Aside from the minor detail that we haven’t yet got anything that requires user participation, we need to consider how we will facilitate such participation when we do actually have a tool to test! One facet of this will be users at Leeds Met but it would obviously be desirable to engage with users from other institutions, using different repository platforms; after I met Santy at the jiscri event in Manchester, Lisa Rogers from JournalTOCsAPI contacted me last week about engaging with their community of users and suggested I send an email that she can forward to their users to see if they are also interested in our project.

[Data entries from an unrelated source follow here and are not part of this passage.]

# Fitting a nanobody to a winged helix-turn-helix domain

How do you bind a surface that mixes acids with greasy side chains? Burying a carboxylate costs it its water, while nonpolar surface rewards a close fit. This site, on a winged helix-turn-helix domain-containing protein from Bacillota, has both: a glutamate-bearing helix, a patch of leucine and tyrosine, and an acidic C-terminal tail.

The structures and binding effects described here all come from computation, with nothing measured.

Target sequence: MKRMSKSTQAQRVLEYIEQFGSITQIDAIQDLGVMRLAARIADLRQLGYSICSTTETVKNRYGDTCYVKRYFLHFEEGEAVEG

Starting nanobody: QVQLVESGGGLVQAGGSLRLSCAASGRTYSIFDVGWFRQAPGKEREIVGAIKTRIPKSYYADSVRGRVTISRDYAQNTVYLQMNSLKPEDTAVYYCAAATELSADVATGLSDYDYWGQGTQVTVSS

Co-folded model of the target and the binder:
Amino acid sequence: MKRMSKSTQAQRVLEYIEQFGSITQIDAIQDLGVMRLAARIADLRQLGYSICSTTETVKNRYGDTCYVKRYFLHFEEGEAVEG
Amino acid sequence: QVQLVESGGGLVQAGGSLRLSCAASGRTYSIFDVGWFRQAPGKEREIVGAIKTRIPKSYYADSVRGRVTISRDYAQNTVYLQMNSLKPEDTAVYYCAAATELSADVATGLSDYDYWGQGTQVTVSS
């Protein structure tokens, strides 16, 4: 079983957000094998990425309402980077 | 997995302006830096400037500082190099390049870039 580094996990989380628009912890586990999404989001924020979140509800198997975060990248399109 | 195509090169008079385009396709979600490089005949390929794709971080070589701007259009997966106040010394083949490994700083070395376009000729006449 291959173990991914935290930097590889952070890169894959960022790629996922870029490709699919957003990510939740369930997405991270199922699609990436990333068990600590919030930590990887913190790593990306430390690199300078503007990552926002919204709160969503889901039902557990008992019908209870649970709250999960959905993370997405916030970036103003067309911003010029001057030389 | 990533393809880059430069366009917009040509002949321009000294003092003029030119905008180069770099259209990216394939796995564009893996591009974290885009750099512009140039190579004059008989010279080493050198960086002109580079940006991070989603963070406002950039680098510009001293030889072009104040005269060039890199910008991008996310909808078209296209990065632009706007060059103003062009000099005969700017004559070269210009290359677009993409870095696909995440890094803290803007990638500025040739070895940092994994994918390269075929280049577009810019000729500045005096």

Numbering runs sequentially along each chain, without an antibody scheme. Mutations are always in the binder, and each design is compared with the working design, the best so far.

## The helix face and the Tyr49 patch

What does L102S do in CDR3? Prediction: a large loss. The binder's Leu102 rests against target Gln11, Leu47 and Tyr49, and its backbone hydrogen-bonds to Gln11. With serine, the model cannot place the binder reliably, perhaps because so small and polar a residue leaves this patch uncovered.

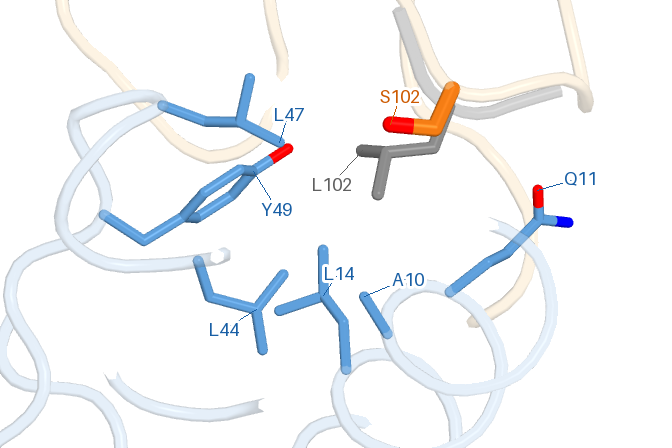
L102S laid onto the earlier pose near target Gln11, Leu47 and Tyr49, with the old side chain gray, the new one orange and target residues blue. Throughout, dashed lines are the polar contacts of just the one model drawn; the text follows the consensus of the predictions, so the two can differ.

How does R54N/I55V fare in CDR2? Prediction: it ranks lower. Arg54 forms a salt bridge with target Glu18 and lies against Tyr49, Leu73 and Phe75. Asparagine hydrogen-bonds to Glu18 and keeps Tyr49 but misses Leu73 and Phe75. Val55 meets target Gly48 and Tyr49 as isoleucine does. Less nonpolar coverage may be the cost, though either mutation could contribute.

The JournalTOCsAPI project are themselves facilitating user participation in a number of ways and have recently released an alpha of their API at http://www.journaltocs.hw.ac.uk/index.php?action=api which, though still with limited functionality, gives a good sense of what queries are/will be supported by the API. At the moment, queries need to be submitted by URL and are returned as an RSS feed. Of course I have been participating as a user and submitted the query http://www.journaltocs.hw.ac.uk/api/articles/leeds%20metropolitan%20university which returns 5 articles with “leeds metropolitan university” in the returned metadata (only 5 results!) and includes as much metadata as in the original TOC (table of contents) feed – depending on the quality of this original record this will be:
Abstract, Content type, DOI, Author(s), Journal, ISSN, Article URL, Citation, Publication Date
Question: Is this the full complement of returned fields (these from my 5 results)

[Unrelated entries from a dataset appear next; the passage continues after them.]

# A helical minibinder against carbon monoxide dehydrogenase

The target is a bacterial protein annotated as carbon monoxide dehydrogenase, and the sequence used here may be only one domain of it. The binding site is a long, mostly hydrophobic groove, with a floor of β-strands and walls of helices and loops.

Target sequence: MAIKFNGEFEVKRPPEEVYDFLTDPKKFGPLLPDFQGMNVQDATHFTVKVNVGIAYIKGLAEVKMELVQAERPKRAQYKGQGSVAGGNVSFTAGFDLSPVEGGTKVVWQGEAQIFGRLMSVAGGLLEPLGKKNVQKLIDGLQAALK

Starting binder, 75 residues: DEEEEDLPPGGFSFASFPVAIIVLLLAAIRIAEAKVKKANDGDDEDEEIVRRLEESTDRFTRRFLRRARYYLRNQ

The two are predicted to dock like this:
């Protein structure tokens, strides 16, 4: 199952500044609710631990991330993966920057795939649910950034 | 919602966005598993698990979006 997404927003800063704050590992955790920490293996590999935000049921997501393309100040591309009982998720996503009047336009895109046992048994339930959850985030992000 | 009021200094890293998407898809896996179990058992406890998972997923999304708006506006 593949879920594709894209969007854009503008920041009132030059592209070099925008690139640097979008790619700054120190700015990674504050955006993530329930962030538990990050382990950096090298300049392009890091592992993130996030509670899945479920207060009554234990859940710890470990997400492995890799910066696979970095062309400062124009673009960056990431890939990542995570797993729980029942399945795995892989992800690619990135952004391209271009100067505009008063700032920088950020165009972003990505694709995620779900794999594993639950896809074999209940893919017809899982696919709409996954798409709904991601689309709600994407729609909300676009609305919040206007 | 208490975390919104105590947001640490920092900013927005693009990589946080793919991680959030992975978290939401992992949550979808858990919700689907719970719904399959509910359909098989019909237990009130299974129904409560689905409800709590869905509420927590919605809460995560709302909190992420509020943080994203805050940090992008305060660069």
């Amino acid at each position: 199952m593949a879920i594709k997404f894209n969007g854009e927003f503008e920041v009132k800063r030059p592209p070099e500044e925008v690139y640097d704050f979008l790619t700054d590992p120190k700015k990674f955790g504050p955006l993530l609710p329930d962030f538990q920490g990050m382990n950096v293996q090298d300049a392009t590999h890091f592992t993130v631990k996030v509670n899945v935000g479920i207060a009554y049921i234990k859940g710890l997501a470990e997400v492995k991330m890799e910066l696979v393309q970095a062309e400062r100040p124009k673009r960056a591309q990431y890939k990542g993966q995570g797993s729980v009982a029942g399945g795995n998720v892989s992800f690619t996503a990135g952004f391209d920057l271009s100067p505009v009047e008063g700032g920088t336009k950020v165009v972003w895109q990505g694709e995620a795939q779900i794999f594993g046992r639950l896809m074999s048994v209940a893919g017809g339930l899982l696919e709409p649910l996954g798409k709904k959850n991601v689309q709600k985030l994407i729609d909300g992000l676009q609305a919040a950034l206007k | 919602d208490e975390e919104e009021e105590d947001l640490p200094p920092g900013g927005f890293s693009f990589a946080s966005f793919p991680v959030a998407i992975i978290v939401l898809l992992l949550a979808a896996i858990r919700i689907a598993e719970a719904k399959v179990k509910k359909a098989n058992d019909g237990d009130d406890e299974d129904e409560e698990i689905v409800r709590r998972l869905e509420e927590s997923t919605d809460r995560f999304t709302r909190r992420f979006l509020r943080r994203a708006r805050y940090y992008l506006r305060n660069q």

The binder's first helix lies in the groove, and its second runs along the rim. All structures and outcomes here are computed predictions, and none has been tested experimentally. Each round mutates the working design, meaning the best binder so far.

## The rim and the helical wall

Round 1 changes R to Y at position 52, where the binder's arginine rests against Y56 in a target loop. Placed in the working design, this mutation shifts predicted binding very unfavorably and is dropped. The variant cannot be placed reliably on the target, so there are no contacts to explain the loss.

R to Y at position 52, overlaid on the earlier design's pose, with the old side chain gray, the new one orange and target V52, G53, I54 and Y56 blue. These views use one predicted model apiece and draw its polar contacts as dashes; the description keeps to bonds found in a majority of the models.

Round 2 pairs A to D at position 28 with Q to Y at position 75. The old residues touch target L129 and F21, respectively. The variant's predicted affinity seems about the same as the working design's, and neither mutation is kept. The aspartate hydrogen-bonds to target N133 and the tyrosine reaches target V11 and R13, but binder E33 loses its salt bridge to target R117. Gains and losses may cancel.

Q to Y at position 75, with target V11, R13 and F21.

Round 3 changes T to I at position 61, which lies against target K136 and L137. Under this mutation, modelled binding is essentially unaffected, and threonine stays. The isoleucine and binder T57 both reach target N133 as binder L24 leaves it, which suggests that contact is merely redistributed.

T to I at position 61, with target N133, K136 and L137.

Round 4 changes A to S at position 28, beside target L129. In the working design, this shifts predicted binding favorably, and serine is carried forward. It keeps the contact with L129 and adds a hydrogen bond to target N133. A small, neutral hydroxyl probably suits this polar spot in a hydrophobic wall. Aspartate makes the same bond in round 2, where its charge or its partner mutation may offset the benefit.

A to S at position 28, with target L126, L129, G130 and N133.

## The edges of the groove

For comparison this compares with the metadata we hope to be able to extract from WoS:
- Authors — All authors, book authors, and corporate authors
- Source — Includes the source title, subtitle, book series and subtitle, volume, issue, special issue, pages, article number, supplement number, and publication date
- Keywords — all author supplied keywords
- UT — A unique article identified provided by Thomson Reuters
(Most obviously we are lacking Abstract and DOI)
Like Bibliosight and all the jiscri projects, the JournalTOCsAPI blog is also an important mechanism for facilitating user participation and in a recent post the team asked How do you want to be alerted?; though our primary use cases are perhaps slightly different, this is also a pertinent question for Bibliosight with our original conception having several objectives – to automate the process as much as possible and pull metadata from WoS directly into our repository but also to alert researchers and/or repository administrators to encourage the deposit of an appropriate full text. Of course we also want to produce outputs that are of use to the wider community rather than just to users of intraLibrary.

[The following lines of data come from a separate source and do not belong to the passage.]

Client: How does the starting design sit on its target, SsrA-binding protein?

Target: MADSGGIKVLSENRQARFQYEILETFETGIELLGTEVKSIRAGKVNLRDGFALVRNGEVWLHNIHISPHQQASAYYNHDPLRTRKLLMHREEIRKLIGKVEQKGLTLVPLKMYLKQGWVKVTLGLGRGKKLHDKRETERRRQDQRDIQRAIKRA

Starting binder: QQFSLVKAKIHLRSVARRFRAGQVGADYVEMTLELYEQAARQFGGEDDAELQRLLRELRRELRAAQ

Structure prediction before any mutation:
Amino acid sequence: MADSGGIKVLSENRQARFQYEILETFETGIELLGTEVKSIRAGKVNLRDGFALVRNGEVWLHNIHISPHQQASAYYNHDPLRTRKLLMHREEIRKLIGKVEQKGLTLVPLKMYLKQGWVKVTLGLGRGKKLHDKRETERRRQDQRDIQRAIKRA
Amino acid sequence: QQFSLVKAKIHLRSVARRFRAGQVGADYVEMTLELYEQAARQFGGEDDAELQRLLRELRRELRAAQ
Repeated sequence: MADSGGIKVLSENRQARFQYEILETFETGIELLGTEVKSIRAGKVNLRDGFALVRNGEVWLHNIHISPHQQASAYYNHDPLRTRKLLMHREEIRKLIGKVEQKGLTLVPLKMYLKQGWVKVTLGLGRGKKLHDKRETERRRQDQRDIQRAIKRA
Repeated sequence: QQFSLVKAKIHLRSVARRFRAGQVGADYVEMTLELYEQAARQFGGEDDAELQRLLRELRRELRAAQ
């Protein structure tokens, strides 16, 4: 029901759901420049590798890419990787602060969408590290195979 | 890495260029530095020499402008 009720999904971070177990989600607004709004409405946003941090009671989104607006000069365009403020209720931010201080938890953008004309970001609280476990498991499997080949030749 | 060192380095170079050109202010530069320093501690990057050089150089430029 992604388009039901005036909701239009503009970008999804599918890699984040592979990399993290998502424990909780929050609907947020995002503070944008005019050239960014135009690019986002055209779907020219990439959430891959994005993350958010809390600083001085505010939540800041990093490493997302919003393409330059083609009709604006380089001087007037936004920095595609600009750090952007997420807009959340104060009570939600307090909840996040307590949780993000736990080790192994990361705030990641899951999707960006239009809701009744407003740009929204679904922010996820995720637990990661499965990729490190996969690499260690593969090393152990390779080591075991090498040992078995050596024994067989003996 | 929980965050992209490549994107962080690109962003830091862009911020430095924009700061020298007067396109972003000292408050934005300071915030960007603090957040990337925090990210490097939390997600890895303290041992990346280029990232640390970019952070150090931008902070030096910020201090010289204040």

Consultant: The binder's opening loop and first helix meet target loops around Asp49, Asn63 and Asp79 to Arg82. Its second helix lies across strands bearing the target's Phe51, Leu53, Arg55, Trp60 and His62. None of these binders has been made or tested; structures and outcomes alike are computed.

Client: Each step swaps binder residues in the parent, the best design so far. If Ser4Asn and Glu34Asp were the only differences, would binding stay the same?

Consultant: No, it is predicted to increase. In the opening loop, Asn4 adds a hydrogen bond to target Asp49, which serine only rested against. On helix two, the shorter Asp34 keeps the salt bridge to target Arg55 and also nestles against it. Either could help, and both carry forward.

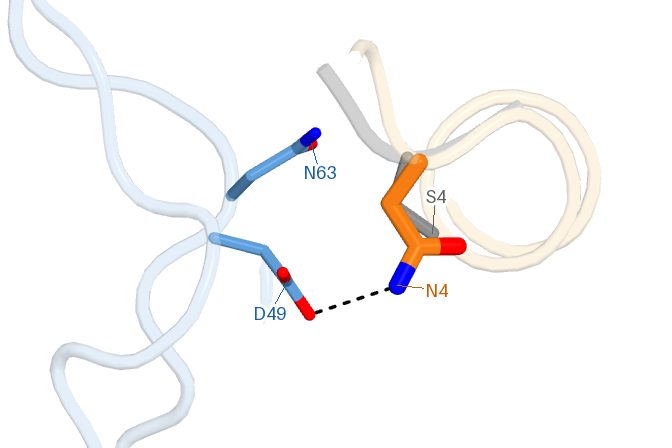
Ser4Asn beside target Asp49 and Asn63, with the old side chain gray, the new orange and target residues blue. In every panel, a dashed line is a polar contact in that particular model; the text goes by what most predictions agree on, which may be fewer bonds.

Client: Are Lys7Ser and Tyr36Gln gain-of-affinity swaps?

The third way that JournalTOCsAPI are facilitating user participation is by using an online bug-tracking system called Mantis – http://www.mantisbt.org/. Do we need to think about providing a similar facility for users of Bibliosight deliverables?
Question to JournalTOCsAPI: How successful has this approach been amongst your users? Though I have been set up with an account I must admit that I’ve only logged in once…but then I haven’t yet found a bug to report!
Much to think about as we go into our 3rd project meeting this afternoon and with the focus very much on developing a usable prototype before meeting number 4.